Çok uzun bir süredir kendime gözlerimi kapatmış haldeyim. Göreceklerimle baş etmeye mecalim olmadığından mı, yoksa mecalimin varlığına artık yorgun düşmüş olmamdan mı bilmiyorum. Bildiğim tek şey, kendimden olabilince uzağa kaçmak için elimden geleni yaptığım. Pekte iyi gitmeyen bir ikili ilişkinin sürekli kaçmak isteyen ayrılıkta ısrarcısı sevgilisi gibiyim kendimin. Kaçabildiğim kadar kaçıp koşabildiğim kadar koşuyorum ki nefes almadığımı anlamayayım diye. Eğer durup dinlenmeye kalkarsam nefesimin yetmediğini değil aslında zaten nefes almadığım gerçeğiyle yüzleşmek zorunda kalırım ve bu gerçek eskiyecek bir yüz bile bırakmaz bende geride.. Nefesim yetiyormuş gibi yapıp koşarsam belki bir gün nefesim gerçekten yeter, belki tutunduğum bu umut bir gün gerçekten benim olur, karma sonunda o kutsal şeyi, var oluşumu kurtardığım o umut tanesini bana sunar.

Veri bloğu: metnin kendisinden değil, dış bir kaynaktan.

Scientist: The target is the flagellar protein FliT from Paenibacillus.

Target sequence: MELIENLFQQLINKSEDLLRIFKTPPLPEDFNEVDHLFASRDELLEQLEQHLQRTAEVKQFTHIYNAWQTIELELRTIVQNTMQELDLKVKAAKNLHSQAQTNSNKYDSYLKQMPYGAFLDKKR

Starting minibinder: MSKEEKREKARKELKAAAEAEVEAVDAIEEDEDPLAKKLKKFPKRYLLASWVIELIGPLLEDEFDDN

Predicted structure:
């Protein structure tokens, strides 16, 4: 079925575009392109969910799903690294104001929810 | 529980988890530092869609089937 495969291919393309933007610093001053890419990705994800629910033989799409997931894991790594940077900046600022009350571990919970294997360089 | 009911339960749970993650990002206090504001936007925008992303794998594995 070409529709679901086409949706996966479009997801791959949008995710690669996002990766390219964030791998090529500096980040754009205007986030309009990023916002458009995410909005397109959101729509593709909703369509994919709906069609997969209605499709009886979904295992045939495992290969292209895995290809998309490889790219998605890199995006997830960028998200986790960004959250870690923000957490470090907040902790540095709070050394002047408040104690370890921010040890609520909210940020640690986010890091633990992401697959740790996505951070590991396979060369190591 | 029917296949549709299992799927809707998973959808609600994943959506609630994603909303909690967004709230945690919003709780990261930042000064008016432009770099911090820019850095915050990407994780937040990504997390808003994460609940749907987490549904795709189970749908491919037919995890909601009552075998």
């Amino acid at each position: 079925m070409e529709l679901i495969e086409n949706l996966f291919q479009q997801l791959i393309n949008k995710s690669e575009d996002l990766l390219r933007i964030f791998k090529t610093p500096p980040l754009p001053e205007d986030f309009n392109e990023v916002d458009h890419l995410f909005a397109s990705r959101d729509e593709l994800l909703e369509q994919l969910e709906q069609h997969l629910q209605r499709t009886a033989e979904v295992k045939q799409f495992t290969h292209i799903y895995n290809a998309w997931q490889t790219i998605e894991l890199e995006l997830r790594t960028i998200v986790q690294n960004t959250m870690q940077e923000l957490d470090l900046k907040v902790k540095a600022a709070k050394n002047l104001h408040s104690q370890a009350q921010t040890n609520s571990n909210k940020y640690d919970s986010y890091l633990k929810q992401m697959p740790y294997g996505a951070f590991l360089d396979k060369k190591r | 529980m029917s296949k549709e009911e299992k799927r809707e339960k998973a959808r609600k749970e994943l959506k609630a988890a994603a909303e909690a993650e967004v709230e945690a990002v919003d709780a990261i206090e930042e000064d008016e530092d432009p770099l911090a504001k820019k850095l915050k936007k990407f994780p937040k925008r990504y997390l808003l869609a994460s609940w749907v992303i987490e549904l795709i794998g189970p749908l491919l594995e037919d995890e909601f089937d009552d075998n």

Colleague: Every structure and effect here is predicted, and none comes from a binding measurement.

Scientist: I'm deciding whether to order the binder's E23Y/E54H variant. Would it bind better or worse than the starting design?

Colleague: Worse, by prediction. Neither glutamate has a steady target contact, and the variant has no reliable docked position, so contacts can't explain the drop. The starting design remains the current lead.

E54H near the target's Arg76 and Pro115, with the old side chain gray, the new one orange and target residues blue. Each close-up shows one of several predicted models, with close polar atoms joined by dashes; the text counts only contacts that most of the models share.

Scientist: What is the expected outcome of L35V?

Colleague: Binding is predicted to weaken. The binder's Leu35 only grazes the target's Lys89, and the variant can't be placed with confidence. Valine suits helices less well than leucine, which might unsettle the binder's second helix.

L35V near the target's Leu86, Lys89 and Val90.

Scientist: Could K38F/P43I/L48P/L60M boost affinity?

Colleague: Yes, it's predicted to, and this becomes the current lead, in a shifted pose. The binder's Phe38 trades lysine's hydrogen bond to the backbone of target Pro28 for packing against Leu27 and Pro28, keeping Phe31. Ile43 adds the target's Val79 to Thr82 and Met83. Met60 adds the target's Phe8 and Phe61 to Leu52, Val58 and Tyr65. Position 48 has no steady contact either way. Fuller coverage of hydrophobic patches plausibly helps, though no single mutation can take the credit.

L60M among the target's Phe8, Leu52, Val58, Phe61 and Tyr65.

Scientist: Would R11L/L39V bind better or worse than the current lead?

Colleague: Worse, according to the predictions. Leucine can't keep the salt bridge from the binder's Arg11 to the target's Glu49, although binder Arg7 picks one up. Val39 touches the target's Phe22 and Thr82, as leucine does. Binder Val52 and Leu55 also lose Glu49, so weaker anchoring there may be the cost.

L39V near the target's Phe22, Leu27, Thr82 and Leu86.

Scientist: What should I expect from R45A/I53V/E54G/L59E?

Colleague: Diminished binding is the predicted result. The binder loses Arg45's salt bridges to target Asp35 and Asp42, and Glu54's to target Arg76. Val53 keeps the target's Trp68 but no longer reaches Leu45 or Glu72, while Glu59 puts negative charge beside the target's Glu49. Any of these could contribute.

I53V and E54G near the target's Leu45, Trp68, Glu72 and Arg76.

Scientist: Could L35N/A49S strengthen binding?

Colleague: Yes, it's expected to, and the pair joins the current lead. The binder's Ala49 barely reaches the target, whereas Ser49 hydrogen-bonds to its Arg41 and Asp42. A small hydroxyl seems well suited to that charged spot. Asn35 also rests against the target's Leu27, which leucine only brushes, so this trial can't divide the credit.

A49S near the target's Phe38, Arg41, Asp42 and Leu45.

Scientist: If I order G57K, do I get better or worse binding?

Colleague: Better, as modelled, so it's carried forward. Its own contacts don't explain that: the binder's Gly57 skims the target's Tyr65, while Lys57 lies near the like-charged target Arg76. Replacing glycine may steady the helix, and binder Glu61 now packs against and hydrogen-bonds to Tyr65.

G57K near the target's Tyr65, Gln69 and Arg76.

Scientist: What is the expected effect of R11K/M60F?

Yaşamayı bilmediğim zamanlarda dip denen yerde hiçliğin daha da hiçinin olduğunu öğretirken hayat, gözlerim kötü olan her şeye kocaman açılmışken üstelik bir süre sonra gördüğü hiçbir kötülükle baş edemez halde bırakmıştı kalbimi. Göremediğim kadar kötüye bakan ben kendimi dibe çekmek içinde her şeyin daha kötüye gideceğine olan inancımla işlerin daha da kötüye gitmesini izledim durdum epey zaman. Ve anladım ki kalp inanmasa bile önce dil kalbini ikna edecek olan.

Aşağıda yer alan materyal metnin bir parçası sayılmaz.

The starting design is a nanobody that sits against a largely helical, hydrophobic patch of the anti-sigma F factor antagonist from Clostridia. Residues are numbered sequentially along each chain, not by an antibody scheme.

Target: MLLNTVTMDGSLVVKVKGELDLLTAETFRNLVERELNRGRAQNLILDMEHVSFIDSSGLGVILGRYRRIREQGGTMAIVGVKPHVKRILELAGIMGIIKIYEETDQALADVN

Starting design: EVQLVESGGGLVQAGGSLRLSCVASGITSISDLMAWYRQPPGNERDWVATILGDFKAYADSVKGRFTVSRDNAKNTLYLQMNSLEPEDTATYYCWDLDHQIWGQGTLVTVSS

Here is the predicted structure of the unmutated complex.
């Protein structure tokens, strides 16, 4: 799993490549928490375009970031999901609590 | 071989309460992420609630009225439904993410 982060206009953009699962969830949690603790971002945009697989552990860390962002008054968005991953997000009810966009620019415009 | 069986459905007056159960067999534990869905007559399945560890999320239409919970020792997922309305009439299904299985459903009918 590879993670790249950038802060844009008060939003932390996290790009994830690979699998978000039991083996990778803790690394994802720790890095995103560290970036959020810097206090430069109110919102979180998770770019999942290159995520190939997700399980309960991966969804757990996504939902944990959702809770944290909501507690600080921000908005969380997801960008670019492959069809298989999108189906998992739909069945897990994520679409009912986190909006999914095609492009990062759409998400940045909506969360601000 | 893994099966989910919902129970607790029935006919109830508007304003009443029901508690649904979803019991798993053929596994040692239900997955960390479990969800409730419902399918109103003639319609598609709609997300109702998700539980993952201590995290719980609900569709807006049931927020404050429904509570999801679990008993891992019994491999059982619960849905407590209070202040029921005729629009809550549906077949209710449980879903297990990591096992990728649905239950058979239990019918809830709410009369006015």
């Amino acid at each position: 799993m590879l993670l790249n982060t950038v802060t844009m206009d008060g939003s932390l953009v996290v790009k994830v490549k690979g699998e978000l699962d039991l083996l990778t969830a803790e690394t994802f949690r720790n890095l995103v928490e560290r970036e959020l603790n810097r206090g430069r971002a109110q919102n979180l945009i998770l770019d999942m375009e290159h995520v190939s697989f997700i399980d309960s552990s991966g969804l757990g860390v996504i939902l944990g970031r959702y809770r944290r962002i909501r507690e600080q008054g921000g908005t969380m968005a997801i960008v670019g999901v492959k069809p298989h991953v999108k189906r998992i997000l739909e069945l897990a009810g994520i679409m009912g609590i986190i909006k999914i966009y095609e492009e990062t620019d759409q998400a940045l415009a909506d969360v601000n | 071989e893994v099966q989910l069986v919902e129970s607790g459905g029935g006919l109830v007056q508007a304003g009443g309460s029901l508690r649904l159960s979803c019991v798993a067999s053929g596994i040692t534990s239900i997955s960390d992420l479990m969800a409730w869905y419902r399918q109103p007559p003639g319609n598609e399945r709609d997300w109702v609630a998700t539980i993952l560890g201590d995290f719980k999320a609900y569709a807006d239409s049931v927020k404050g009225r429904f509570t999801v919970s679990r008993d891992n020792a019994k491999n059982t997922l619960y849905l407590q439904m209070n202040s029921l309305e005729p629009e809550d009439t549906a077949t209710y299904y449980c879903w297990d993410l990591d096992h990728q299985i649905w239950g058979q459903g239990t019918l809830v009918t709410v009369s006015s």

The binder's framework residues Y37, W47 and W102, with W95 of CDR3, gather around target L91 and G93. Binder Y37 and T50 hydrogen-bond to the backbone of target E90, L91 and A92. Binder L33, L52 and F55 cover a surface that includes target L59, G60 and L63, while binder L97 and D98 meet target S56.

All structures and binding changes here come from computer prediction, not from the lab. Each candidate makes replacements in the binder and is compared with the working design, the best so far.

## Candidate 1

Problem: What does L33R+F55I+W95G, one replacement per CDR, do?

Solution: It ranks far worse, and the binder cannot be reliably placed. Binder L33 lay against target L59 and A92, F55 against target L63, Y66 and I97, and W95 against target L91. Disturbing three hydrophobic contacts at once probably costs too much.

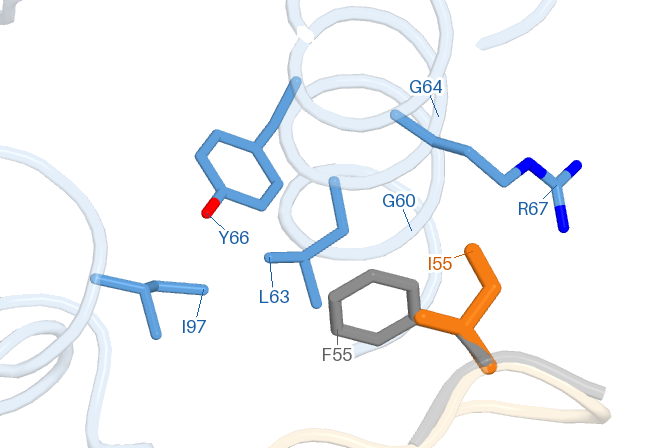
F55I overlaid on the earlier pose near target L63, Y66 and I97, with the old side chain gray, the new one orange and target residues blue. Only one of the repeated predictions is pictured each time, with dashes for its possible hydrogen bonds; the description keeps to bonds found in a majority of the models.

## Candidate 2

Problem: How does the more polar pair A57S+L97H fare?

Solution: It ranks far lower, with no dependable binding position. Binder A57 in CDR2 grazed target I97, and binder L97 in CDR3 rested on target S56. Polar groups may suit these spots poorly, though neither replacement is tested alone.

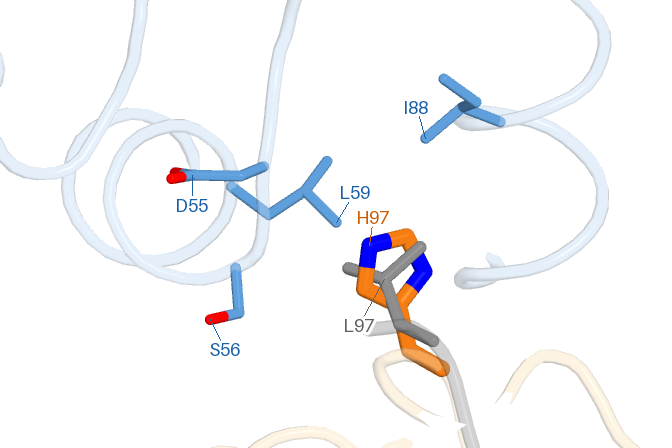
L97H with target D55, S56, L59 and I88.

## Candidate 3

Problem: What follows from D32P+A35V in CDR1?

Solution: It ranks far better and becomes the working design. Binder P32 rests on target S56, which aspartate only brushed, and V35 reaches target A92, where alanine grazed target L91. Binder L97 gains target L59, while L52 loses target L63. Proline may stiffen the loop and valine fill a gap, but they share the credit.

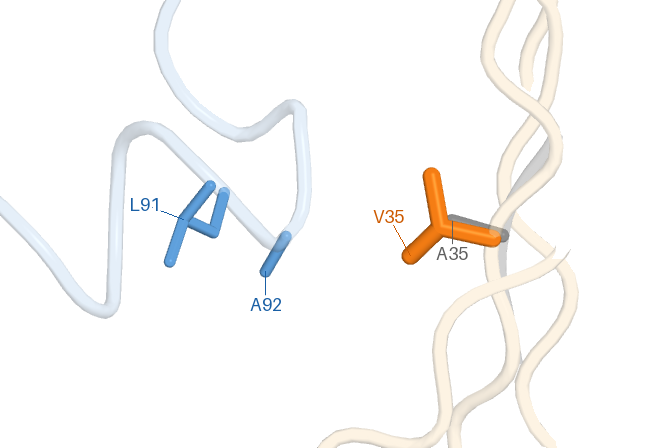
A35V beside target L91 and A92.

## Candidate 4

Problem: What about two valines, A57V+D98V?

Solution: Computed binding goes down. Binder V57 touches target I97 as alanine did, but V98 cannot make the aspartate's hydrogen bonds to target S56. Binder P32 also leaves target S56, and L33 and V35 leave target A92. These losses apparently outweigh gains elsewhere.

“İyiyim, çok iyiyim, hep iyi olurum.” Biliyorum insan denen eşrefi mahlûkun zerrece hakkı yok mu diyecek bunu okuyan gözleriniz. Ama ben ve benim gibi kendi karanlığında dinlenmeyi hiç sevmeyenler, ışığı hep ışığı isteyenler için ‘iyi olmak’ öncelikli meseledir her zaman. Kötü olma lüksü olmamış, kendi kötülüğüyle baş edememiş sen, ben ve birkaçımıza iyi gelen tek şey aynalara gülümseyip “iyisin, çok iyisin” demek.
En doğrusu bu değil belki biliyorum, biliyorum belki gerçekte ruhuma gelen iyi şeyi de yapmıyorum. Ama aksini yapmak mutlu etmiyorsa ve ben bildiğim şekilde hayatla güreşmek istiyorsam ayağıma takılan bu çakıllarda canım yansa da aldırmam. Çünkü aldırmazsam belki bir gün gerçekten o çakıllar benim canımı yakmaz.
Hiçbir yere ait olmayan bedenimin aidiyetsizliğini sormuyorum kendime artık. Her yere ve her şeye aidim çünkü biliyorum. Biliyorum bu uyku yalan, biliyorum uyuyunca geçmeyecek asıl olan. Rüzgar hep esecek ve ben paltomun düğmelerinden sızan rüzgarın serinliğinden kendime pay biçmeye devam edeceğim sessizce. Rüzgarın suçu yok, ben üşüyorum diyeceğim ve kalbime hep şunu söyleyeceğim “üşümüyorum, hiç üşümüyorum, güneş tam tepemde biliyorum.”